Unlike traditional vaccines, many of the newly developed COVID-19 vaccines are viral vector vaccines based on Messenger RNA (mRNA) and gene therapy technology. Gene therapy is a scientific process that developing ways to deliver nucleic acids into a cell as a drug to treat disease. Nucleic acids are intricate organic substances consistent with all living cells. The two most predominantly known in humans are DNA or RNA, whose molecules comprise many nucleotides linked in a long chain. Nucleotides are polymers consisting of a sugar molecule (either ribose in RNA or deoxyribose in DNA) attached to a phosphate group and a nitrogen-containing base.

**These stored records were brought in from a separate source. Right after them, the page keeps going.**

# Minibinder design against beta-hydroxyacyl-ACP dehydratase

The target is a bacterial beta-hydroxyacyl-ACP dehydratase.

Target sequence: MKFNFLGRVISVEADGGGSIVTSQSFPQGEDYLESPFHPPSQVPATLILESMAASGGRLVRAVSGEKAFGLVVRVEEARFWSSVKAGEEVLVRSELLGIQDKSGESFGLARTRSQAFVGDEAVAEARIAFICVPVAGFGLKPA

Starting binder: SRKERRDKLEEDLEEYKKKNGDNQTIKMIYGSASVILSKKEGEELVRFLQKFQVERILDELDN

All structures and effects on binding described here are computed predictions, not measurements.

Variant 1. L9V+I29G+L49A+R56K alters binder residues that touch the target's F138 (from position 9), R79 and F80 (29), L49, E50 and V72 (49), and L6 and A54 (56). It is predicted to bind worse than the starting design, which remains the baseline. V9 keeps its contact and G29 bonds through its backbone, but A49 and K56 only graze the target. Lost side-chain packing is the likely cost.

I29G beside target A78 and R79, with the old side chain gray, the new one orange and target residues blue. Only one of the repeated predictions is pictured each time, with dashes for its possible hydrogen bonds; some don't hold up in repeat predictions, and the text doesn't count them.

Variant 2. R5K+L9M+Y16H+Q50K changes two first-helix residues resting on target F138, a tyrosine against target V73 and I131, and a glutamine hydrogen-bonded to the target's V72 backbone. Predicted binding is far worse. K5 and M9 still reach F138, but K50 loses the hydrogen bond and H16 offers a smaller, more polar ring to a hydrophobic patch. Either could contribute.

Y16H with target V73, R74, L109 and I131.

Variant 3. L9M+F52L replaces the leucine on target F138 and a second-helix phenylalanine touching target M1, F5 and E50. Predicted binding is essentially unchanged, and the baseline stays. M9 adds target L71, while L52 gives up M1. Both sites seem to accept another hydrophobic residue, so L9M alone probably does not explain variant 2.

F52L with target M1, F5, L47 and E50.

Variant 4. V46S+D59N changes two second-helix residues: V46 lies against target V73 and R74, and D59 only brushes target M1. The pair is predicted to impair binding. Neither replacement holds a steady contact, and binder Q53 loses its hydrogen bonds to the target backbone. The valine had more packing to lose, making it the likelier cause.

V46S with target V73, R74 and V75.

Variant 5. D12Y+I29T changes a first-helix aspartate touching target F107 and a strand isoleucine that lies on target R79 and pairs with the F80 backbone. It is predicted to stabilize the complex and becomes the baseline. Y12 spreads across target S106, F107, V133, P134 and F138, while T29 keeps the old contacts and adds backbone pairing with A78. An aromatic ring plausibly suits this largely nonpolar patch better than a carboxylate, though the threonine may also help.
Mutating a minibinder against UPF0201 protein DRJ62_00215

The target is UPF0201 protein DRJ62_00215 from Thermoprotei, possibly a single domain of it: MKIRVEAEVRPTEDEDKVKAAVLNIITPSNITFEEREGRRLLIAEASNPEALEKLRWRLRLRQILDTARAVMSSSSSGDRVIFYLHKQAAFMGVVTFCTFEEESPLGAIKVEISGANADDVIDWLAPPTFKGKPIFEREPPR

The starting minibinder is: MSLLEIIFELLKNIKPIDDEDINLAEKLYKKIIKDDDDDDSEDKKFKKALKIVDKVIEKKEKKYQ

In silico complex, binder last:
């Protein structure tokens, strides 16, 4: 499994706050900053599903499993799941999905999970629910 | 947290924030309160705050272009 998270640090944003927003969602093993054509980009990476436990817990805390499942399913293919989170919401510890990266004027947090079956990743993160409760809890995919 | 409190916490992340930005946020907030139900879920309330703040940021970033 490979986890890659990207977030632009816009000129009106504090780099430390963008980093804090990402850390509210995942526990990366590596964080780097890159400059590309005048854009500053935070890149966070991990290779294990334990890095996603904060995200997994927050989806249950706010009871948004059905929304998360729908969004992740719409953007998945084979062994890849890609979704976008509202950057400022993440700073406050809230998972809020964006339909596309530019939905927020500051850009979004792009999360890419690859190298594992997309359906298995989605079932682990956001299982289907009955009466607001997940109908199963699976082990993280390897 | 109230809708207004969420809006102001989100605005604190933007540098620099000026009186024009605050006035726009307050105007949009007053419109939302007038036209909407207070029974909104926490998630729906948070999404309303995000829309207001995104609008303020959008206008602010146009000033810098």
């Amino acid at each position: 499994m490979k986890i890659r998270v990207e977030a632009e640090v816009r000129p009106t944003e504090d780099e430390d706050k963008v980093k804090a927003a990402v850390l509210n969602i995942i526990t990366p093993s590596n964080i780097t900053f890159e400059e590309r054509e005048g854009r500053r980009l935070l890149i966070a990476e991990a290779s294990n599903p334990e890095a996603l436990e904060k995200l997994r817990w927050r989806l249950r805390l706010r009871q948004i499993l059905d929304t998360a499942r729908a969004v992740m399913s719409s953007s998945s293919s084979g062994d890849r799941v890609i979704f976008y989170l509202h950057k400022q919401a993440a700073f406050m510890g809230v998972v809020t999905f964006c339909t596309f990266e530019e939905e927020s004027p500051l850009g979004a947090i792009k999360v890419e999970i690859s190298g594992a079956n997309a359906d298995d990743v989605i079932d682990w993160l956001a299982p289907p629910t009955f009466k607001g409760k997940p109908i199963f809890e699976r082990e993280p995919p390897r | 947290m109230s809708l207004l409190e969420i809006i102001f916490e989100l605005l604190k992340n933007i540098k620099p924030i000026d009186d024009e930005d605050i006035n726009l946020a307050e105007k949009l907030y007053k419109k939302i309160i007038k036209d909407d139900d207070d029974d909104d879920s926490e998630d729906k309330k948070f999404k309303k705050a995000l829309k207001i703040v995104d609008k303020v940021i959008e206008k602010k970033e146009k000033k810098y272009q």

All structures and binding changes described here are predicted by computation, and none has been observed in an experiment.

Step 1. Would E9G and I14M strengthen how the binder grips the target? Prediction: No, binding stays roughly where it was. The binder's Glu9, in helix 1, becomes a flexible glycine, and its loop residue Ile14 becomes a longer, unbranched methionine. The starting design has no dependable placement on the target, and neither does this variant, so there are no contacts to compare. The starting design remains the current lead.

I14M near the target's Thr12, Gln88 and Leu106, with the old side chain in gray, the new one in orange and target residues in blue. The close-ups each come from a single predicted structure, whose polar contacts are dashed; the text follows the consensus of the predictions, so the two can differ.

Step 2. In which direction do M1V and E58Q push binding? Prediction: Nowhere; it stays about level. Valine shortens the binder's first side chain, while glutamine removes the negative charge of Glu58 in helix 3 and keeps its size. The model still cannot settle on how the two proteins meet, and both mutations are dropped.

I have noticed that many in the press when discussing science, COVID-19, are not trained nor well-versed in basic science. I am an infectious disease scientist by training and would like to explain how these new COVID-19 vaccines are not like the traditional vaccines many of us are familiar with. Unlike most vaccines that contain an infectious pathogen as part of its composition, viral vector vaccines use harmless viruses to deliver a piece of genetic code into our cells, enabling them to make a pathogen’s protein. This protein once inside the body supposedly trains our immune system to react to future infections from the targeted virus.
In contrast, mRNA vaccines deliver the genetic instructions to our cells to make viral or bacterial proteins that fight off infection on their own. This makes our immune systems respond to these and thus builds up the body’s immunity. Messenger RNA is naturally present in all human cells. Through a process called transcription, it carries the instructions for making proteins from our genes, located in the cell nucleus, to all the cells in our body. In simple terms, mRNA vaccines deliver the instructions for making a bacterial or viral protein directly to our cells. With the COVID-9 pandemic, this is the first time we have seen mRNA vaccines get approval for use in humans.